The Fulbright Academy, also known as the Fulbright Academy of Science & Technology, was an international non-profit organization established by alumni of the Fulbright Exchange Program and others interested in science and technology innovation. It operated from 2002-2013, and Eric S. Howard served as its executive director. At the end of 2013, it merged with the Fulbright Association.

==Organisation==
The Fulbright Academy was a virtual research institute and network, with board members and volunteers based in many countries. It had individual and institutional members worldwide. Individual members were in the natural sciences, life sciences, social sciences, and related fields. Institutional members included universities, corporations, foundations and government agencies. In 2011 it partnered with HarrisConnect and published the first ever multi-year directory of Fulbright alumni and their hosts.

==Funding==
The Fulbright Academy raised funds from public agencies, corporations, and individuals worldwide to carry out its programs. Major support come from the German-American Fulbright Commission, the Alfred P. Sloan Foundation, the Qatar Foundation, Accenture, Monsanto, Singapore's Agency for Science Technology & Research, Panama's National Secretariat for Science Technology & Innovation, Morocco's Ministry of Higher Education & Scientific Research, and the US National Science Foundation, among others. More than two dozen public agencies in the US and abroad provided support, including government ministries and agencies in Ecuador, El Salvador, Germany, Hungary, Libya, Macedonia, Morocco, Panama, Qatar, Singapore, and United Arab Emirates, plus the UN, UNEP, and UNESCO.

==Annual Conferences==
The Fulbright Academy facilitated dialogue among scholars and scientists by hosting annual conferences.
- First Annual Conference (2006) - Berlin, Germany
- Second Annual Conference (2007) - Panama City, Panama
- Third Annual Conference (2008) - Boston, Massachusetts, USA
- Fourth Annual Conference (2009) - Skopje, Macedonia
- Fifth Annual Conference (2010) - San Francisco, California, USA
- Sixth Annual Conference (2011) - Heidelberg, Germany
- Seventh Annual Conference (2012) - Abu Dhabi, United Arab Emirates
- Eighth Annual Conference (2013) - Montego Bay, Jamaica

== Special Programs and Workshops ==
Building on a grant from the Sloan Foundation relating to the history of science, in 2006-07, the Academy provided financial support for the publication of three anthologies of essays written by Fulbright scholars on the impact of their Fulbright experiences on their personal and professional lives.
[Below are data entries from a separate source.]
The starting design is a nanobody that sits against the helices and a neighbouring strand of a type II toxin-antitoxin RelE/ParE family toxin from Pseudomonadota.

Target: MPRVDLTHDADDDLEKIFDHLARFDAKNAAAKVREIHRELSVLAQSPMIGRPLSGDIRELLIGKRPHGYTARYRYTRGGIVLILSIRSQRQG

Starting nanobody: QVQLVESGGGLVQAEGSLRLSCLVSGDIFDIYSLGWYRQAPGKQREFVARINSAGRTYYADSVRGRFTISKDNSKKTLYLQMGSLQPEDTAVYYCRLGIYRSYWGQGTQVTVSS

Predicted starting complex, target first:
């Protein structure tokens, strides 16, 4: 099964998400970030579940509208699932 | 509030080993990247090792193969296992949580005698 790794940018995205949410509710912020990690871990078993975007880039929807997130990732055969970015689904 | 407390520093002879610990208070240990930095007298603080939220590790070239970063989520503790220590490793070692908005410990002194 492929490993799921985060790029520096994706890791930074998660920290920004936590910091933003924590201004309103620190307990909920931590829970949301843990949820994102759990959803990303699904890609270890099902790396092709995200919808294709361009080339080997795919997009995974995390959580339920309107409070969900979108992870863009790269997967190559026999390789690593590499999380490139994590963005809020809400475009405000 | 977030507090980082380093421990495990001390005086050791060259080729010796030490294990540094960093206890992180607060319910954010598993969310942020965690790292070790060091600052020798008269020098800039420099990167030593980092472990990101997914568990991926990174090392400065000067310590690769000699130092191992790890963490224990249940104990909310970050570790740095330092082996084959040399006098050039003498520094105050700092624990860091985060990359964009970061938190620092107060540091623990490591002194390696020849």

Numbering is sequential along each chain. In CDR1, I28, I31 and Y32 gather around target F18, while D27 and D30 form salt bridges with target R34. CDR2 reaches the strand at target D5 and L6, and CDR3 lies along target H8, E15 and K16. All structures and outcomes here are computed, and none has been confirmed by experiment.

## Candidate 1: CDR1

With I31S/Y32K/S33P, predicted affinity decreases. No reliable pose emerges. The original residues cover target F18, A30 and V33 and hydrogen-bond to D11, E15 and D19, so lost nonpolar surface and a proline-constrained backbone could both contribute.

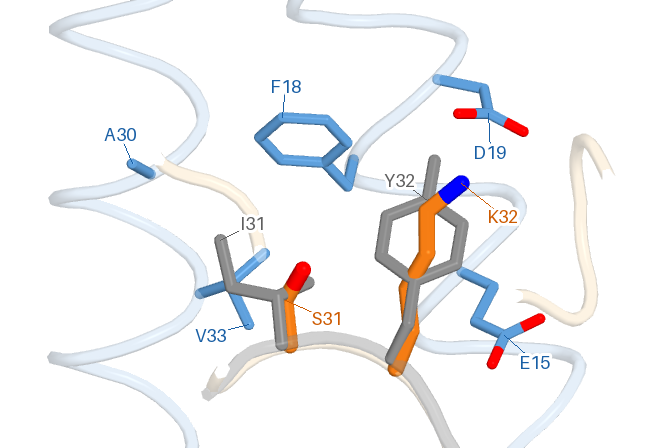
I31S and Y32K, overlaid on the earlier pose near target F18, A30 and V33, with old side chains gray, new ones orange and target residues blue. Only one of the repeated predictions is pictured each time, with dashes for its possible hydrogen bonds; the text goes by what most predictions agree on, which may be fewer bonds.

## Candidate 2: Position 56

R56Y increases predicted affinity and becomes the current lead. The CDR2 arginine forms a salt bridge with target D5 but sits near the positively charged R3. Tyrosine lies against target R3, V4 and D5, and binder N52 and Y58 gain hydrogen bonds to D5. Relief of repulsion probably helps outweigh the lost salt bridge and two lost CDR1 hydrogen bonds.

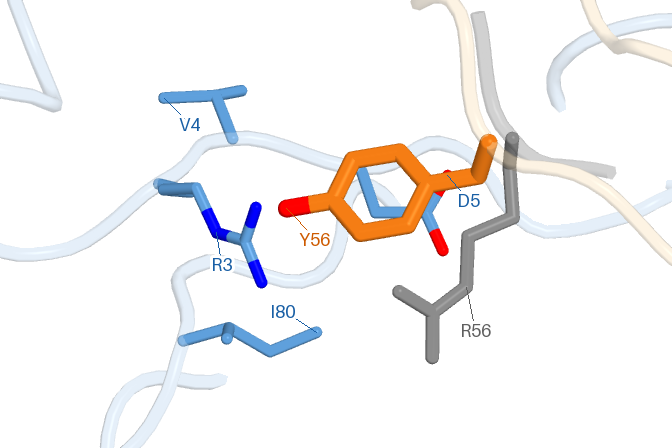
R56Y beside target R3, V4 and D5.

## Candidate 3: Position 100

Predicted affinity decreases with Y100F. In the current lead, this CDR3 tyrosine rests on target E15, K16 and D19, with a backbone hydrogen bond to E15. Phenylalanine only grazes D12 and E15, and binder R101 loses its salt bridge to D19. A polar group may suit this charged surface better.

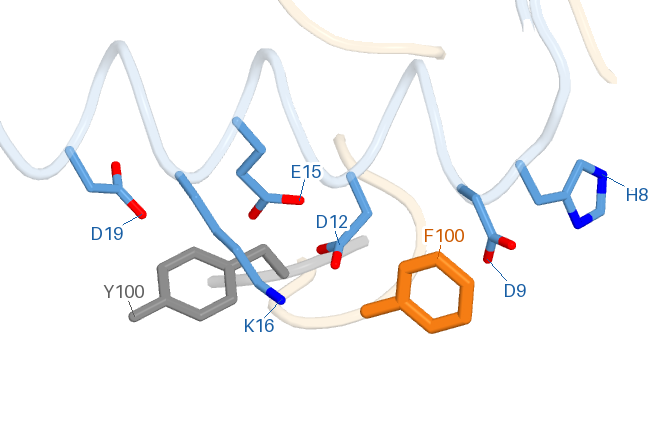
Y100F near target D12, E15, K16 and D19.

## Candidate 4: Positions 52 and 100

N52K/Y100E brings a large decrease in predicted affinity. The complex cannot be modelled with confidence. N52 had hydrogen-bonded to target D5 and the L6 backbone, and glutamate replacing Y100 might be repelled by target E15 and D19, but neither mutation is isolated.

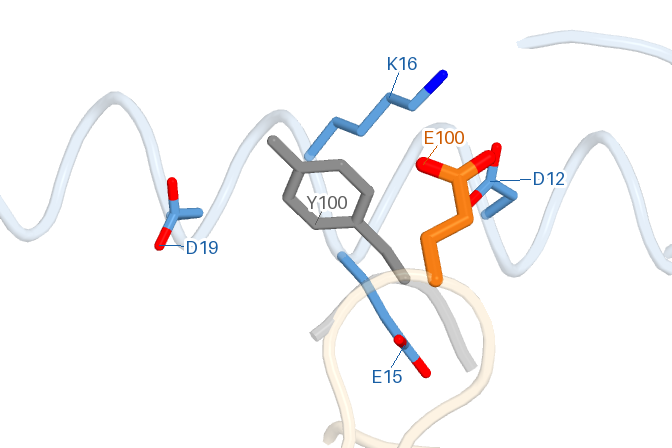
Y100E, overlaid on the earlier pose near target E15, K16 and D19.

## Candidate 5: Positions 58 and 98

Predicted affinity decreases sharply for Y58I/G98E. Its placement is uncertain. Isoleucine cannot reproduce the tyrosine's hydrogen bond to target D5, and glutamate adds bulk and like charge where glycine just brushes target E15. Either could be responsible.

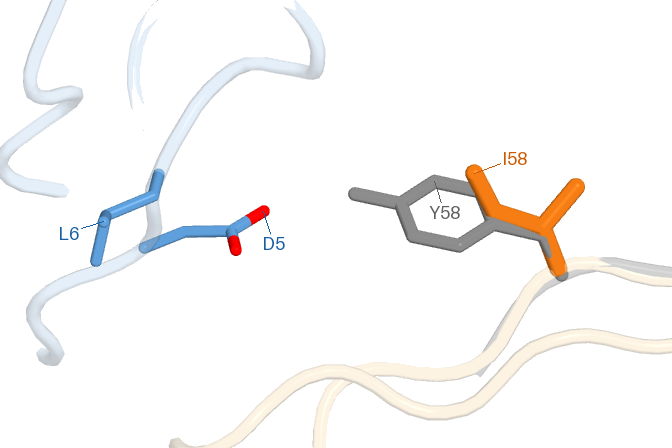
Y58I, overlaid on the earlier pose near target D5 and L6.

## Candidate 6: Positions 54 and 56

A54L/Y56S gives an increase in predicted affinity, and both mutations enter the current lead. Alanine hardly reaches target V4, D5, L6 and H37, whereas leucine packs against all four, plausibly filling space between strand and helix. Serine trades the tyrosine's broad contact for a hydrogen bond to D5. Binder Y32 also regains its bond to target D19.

In 2008, the Academy received a Certificate of Appreciation from the US Department of State for its work on science diplomacy with North Africa. In 2010, the Academy partnered with Harris Connect on the publication of the first-ever directory of alumni and hosts of visiting scholars. In 2012, it launched the TEDxFulbright series. In 2012, the Fulbright Academy created and launched "Thank You Fulbright", a global initiative the recognize the positive impact of the Fulbright Exchange Program via an annual celebration on the birthday of Senator Fulbright and sending thank you letters to the government programs worldwide that fund the Fulbright Exchange Program.

The Fulbright Academy produced specialist conferences and workshops that led to changes in public policy.
- Fulbright Scholars in STEM (2005) - Berlin, Germany
- Digital Libraries & Digital Access for North Africa (2007) - Rabat, Morocco
- Nursing Education in the Middle East (2008) - Doha, Qatar
- Futuropolis 2058: Future of Cities (2008) - Singapore
- Corporate Sustainability (2010) - Madison, New Jersey, USA
- Digital Libraries & Digital Access for North Africa (2011) - Washington, DC, USA
- TEDxFulbright #1 (2012) - Cambridge, Massachusetts, USA
- TEDxFulbright #2 (2012) - Frankfurt, Germany

The Fulbright Academy served the needs of the alumni. It was not involved in the selection of Fulbright scholars or in the administration of the Fulbright Exchange program.